→ Exercise objective: Return the listing exactly as it appears, but strip out the images.

→ Data to examine:
*** Block opens ***

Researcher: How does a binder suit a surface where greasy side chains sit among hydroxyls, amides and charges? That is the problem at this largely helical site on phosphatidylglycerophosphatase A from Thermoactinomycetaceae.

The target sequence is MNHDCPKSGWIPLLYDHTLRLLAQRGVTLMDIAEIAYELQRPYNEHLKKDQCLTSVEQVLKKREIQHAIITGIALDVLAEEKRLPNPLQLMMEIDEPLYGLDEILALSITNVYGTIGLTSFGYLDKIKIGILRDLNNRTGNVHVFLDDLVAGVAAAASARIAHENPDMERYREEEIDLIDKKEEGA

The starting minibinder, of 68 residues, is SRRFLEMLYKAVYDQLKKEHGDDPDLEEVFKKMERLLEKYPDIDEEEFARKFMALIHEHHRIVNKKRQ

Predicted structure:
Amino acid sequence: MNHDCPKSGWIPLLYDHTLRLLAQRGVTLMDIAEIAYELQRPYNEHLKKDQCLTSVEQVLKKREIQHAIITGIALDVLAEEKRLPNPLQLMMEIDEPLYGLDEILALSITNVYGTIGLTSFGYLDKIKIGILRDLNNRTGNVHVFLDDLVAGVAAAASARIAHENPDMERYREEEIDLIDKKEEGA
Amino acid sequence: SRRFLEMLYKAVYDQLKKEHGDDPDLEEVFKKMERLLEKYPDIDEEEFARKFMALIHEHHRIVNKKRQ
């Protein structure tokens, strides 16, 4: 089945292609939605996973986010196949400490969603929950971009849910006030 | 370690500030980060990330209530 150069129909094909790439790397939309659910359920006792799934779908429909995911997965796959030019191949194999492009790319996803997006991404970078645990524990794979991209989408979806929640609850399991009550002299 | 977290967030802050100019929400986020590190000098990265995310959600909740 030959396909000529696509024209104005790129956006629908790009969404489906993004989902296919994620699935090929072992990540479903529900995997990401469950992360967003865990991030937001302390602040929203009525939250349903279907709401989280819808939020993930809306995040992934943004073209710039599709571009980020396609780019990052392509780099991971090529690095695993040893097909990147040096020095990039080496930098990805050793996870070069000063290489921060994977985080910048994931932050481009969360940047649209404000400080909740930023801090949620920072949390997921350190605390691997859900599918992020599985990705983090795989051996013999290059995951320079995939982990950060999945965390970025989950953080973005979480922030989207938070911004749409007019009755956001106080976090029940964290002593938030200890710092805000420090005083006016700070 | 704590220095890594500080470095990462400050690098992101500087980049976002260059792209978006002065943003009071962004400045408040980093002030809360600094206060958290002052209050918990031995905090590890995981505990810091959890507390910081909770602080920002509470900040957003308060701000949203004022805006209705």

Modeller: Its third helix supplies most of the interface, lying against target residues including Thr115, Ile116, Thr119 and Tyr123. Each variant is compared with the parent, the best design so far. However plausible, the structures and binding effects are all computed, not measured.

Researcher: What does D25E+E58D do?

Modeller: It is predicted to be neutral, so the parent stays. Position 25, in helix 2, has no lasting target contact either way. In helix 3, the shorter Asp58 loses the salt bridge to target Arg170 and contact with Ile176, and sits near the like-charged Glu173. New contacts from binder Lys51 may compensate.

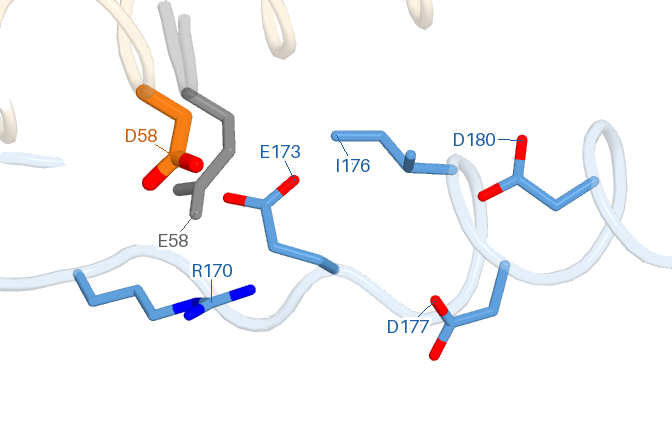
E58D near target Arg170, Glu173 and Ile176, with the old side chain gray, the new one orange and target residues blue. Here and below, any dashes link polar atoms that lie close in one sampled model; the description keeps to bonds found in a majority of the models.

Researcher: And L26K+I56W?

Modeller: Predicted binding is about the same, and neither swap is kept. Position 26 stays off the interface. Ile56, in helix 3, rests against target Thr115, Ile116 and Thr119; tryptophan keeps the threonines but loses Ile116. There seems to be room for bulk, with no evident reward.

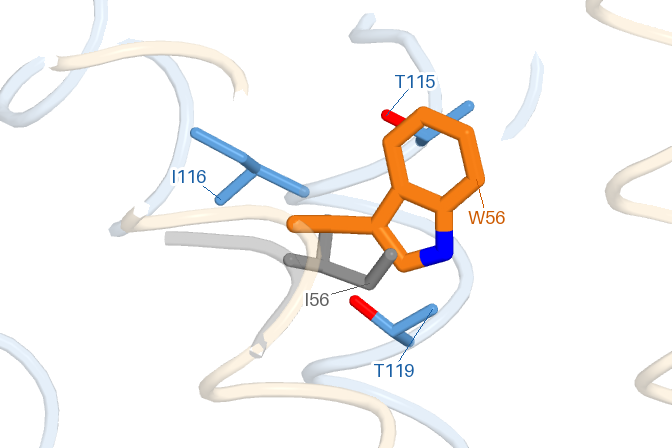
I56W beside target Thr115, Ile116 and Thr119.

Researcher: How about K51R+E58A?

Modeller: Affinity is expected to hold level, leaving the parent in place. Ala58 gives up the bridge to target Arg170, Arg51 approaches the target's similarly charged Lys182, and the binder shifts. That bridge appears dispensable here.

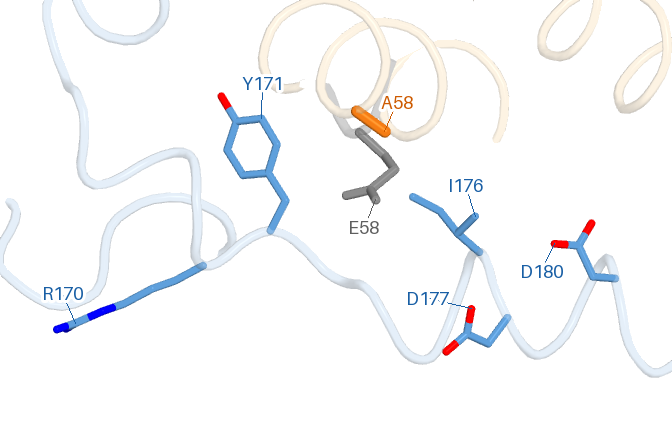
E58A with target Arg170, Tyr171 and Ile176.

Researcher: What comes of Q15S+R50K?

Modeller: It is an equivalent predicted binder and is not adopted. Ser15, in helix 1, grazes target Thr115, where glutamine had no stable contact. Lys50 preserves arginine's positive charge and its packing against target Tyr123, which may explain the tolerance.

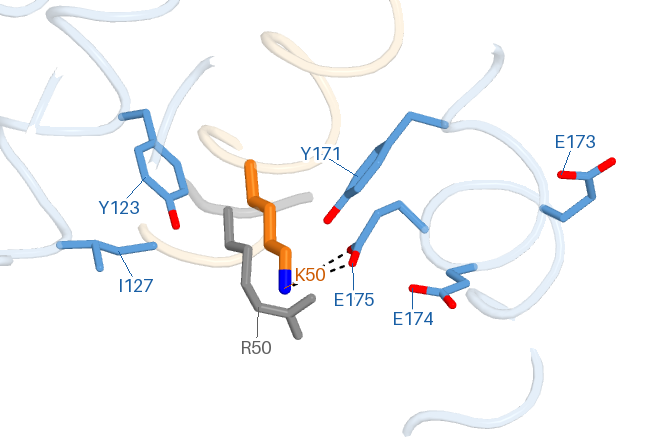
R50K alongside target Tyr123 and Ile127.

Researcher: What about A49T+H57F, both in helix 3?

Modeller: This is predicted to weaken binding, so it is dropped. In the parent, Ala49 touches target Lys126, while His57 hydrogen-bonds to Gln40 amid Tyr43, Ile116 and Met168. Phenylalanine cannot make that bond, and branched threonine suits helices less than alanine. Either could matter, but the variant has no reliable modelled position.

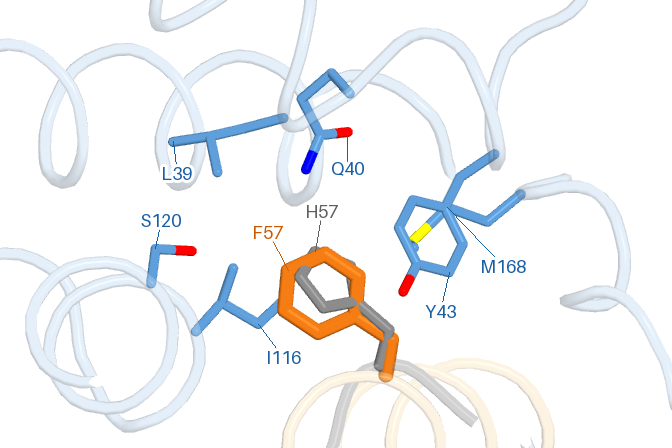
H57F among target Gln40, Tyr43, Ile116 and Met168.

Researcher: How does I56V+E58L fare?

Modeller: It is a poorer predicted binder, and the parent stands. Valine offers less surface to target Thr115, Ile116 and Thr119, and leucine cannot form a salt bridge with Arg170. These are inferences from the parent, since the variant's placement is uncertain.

*** Block closes ***

→ Finished task:
Researcher: How does a binder suit a surface where greasy side chains sit among hydroxyls, amides and charges? That is the problem at this largely helical site on phosphatidylglycerophosphatase A from Thermoactinomycetaceae.

The target sequence is MNHDCPKSGWIPLLYDHTLRLLAQRGVTLMDIAEIAYELQRPYNEHLKKDQCLTSVEQVLKKREIQHAIITGIALDVLAEEKRLPNPLQLMMEIDEPLYGLDEILALSITNVYGTIGLTSFGYLDKIKIGILRDLNNRTGNVHVFLDDLVAGVAAAASARIAHENPDMERYREEEIDLIDKKEEGA

The starting minibinder, of 68 residues, is SRRFLEMLYKAVYDQLKKEHGDDPDLEEVFKKMERLLEKYPDIDEEEFARKFMALIHEHHRIVNKKRQ

Predicted structure:
Amino acid sequence: MNHDCPKSGWIPLLYDHTLRLLAQRGVTLMDIAEIAYELQRPYNEHLKKDQCLTSVEQVLKKREIQHAIITGIALDVLAEEKRLPNPLQLMMEIDEPLYGLDEILALSITNVYGTIGLTSFGYLDKIKIGILRDLNNRTGNVHVFLDDLVAGVAAAASARIAHENPDMERYREEEIDLIDKKEEGA
Amino acid sequence: SRRFLEMLYKAVYDQLKKEHGDDPDLEEVFKKMERLLEKYPDIDEEEFARKFMALIHEHHRIVNKKRQ
């Protein structure tokens, strides 16, 4: 089945292609939605996973986010196949400490969603929950971009849910006030 | 370690500030980060990330209530 150069129909094909790439790397939309659910359920006792799934779908429909995911997965796959030019191949194999492009790319996803997006991404970078645990524990794979991209989408979806929640609850399991009550002299 | 977290967030802050100019929400986020590190000098990265995310959600909740 030959396909000529696509024209104005790129956006629908790009969404489906993004989902296919994620699935090929072992990540479903529900995997990401469950992360967003865990991030937001302390602040929203009525939250349903279907709401989280819808939020993930809306995040992934943004073209710039599709571009980020396609780019990052392509780099991971090529690095695993040893097909990147040096020095990039080496930098990805050793996870070069000063290489921060994977985080910048994931932050481009969360940047649209404000400080909740930023801090949620920072949390997921350190605390691997859900599918992020599985990705983090795989051996013999290059995951320079995939982990950060999945965390970025989950953080973005979480922030989207938070911004749409007019009755956001106080976090029940964290002593938030200890710092805000420090005083006016700070 | 704590220095890594500080470095990462400050690098992101500087980049976002260059792209978006002065943003009071962004400045408040980093002030809360600094206060958290002052209050918990031995905090590890995981505990810091959890507390910081909770602080920002509470900040957003308060701000949203004022805006209705």

Modeller: Its third helix supplies most of the interface, lying against target residues including Thr115, Ile116, Thr119 and Tyr123. Each variant is compared with the parent, the best design so far. However plausible, the structures and binding effects are all computed, not measured.

Researcher: What does D25E+E58D do?

Modeller: It is predicted to be neutral, so the parent stays. Position 25, in helix 2, has no lasting target contact either way. In helix 3, the shorter Asp58 loses the salt bridge to target Arg170 and contact with Ile176, and sits near the like-charged Glu173. New contacts from binder Lys51 may compensate.

E58D near target Arg170, Glu173 and Ile176, with the old side chain gray, the new one orange and target residues blue. Here and below, any dashes link polar atoms that lie close in one sampled model; the description keeps to bonds found in a majority of the models.

Researcher: And L26K+I56W?

Modeller: Predicted binding is about the same, and neither swap is kept. Position 26 stays off the interface. Ile56, in helix 3, rests against target Thr115, Ile116 and Thr119; tryptophan keeps the threonines but loses Ile116. There seems to be room for bulk, with no evident reward.

I56W beside target Thr115, Ile116 and Thr119.

Researcher: How about K51R+E58A?

Modeller: Affinity is expected to hold level, leaving the parent in place. Ala58 gives up the bridge to target Arg170, Arg51 approaches the target's similarly charged Lys182, and the binder shifts. That bridge appears dispensable here.

E58A with target Arg170, Tyr171 and Ile176.

Researcher: What comes of Q15S+R50K?

Modeller: It is an equivalent predicted binder and is not adopted. Ser15, in helix 1, grazes target Thr115, where glutamine had no stable contact. Lys50 preserves arginine's positive charge and its packing against target Tyr123, which may explain the tolerance.

R50K alongside target Tyr123 and Ile127.

Researcher: What about A49T+H57F, both in helix 3?

Modeller: This is predicted to weaken binding, so it is dropped. In the parent, Ala49 touches target Lys126, while His57 hydrogen-bonds to Gln40 amid Tyr43, Ile116 and Met168. Phenylalanine cannot make that bond, and branched threonine suits helices less than alanine. Either could matter, but the variant has no reliable modelled position.

H57F among target Gln40, Tyr43, Ile116 and Met168.

Researcher: How does I56V+E58L fare?

Modeller: It is a poorer predicted binder, and the parent stands. Valine offers less surface to target Thr115, Ile116 and Thr119, and leucine cannot form a salt bridge with Arg170. These are inferences from the parent, since the variant's placement is uncertain.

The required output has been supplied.